ESPIRAL

Refutación de las Peregrinaciones

Aunque nuestras conversaciones sean cotidianas, llevaba semanas sin verla; fui a su apartamento y almorzamos. Necesitaba aplacar el espíritu, despejarme por unas horas; la desesperanza habitualmente brota de súbito, alcanza y retiene como una conversación obligatoria e ineludible, agota el ánimo y lo libera -satisfecha como una sanguijuela nutrida- al advertir su abatimiento. Comimos y me acosté por un rato en la cama del que fue alguna vez mi cuarto. Revisé la habitación buscando algún recuerdo que menguara mi desaliento -la alcoba está en continua mutación: en cada visita percibo una nueva reconfiguración espacial; todo se agrupa y reagrupa tratando de anular a su antiguo residente, eliminando cualquier filiación: semejante al cuarto de un hotel al que se incorporan únicamente los elementos indispensables para las continuas transiciones. No me incomoda la circunstancia: siempre encuentro algo que suponía perdido-. Lo único que conserva una identidad se encuentra en los armarios: en ellos están todas aquellas pertenencias que alguna vez fueron propias y ahora hacen parte de un pasado ajeno. 

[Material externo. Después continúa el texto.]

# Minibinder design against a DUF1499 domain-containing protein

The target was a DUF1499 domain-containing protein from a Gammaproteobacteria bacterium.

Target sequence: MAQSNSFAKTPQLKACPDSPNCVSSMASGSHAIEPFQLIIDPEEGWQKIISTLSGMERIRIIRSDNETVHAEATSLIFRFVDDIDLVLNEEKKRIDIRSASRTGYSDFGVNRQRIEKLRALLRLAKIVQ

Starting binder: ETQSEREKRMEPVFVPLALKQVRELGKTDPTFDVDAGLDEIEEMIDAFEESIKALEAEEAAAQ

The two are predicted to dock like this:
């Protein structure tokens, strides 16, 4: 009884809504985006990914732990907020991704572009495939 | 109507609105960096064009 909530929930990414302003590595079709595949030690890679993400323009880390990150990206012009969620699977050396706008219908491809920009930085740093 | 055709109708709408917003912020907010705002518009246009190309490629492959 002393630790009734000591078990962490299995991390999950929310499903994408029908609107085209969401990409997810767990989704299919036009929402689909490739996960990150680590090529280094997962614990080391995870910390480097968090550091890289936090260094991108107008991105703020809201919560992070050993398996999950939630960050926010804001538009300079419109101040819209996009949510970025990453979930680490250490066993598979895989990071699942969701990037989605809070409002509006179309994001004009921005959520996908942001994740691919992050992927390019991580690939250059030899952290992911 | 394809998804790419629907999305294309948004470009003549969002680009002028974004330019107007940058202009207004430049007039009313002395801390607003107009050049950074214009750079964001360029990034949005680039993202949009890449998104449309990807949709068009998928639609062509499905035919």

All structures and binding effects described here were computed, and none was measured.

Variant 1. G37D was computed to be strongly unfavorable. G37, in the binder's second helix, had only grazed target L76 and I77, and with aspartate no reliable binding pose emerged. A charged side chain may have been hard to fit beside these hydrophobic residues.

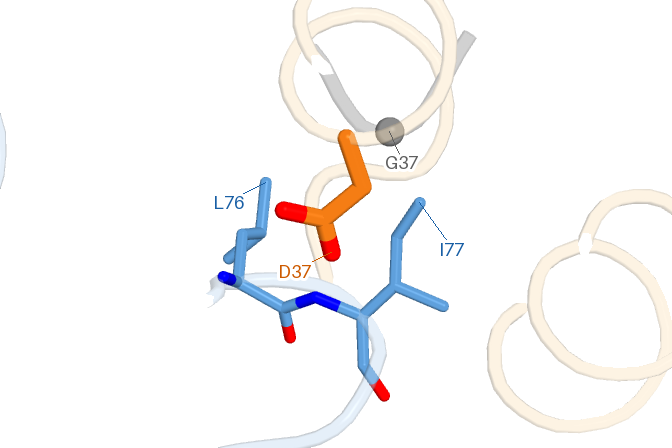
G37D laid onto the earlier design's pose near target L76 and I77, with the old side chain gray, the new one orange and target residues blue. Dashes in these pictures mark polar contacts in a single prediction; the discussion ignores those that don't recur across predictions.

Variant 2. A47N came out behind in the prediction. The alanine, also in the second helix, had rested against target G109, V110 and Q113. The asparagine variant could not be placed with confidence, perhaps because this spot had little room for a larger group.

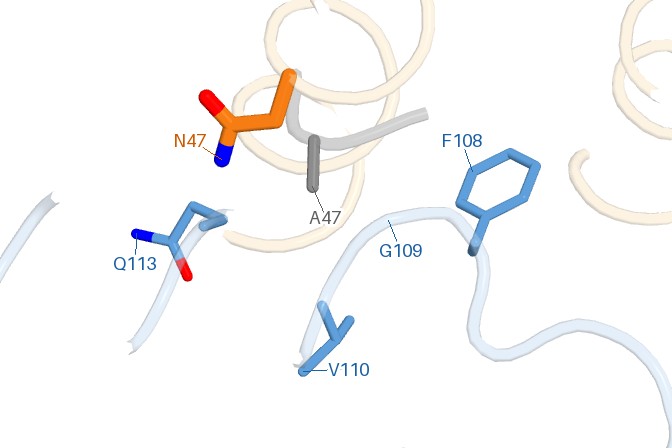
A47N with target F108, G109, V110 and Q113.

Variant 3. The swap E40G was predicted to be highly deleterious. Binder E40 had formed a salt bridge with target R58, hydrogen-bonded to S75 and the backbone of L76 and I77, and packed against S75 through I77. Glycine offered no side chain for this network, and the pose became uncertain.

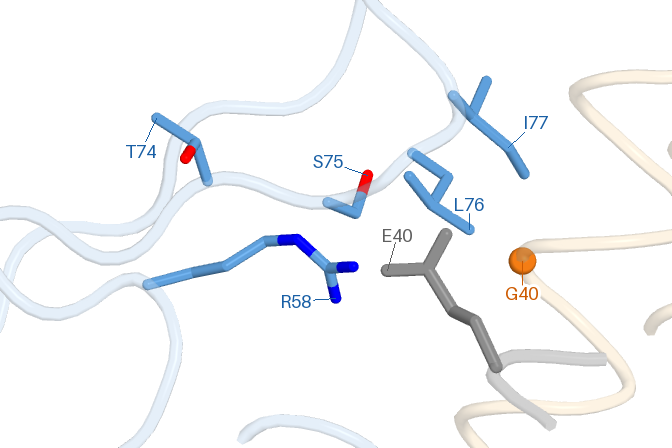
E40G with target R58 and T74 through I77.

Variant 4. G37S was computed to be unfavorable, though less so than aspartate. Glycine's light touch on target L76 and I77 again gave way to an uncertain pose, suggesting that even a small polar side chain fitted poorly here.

En una caja metálica, que antaño almacenaba munición militar, encontré variedad de elementos alguna vez dispuestos de forma aleatoria en el espacio: fotografías, objetos y cartas; una de las imágenes era un retrato ajado de la familia de mi papá plegado en cuatro partes. Pertenecía a él y en su reverso estaban escritos los nombres de los figurantes -seis hermanas, sus padres y él- y, debajo de ellos, los nombres de los hermanos ausentes. Cada uno de los muertos era escoltado por una cruz con su respectiva fecha de defunción. (Recuerdo haber guardado la imagen junto a una hoja donde él escribía una y otra vez -semejante a una plana infantil- la información registrada en el dorso del retrato, así como su nombre y cédula). En otro tiempo había ojeado la imagen pero nunca había prestado atención a las dieciséis líneas extendidas; descubrí dos nombres extraños, peculiares. Sus fechas de nacimiento y muerte eran próximas; además coinciden por un periodo de tiempo con mi padre. Me levanté y me acerqué a su cuarto, toqué la puerta y, a su acostumbrada contestación -’Dime…’-, le pregunté por las niñas: dos hermanas mayores, ignoraba su historia. Sugirió una entrevista a la hermana mayor de mi papá. 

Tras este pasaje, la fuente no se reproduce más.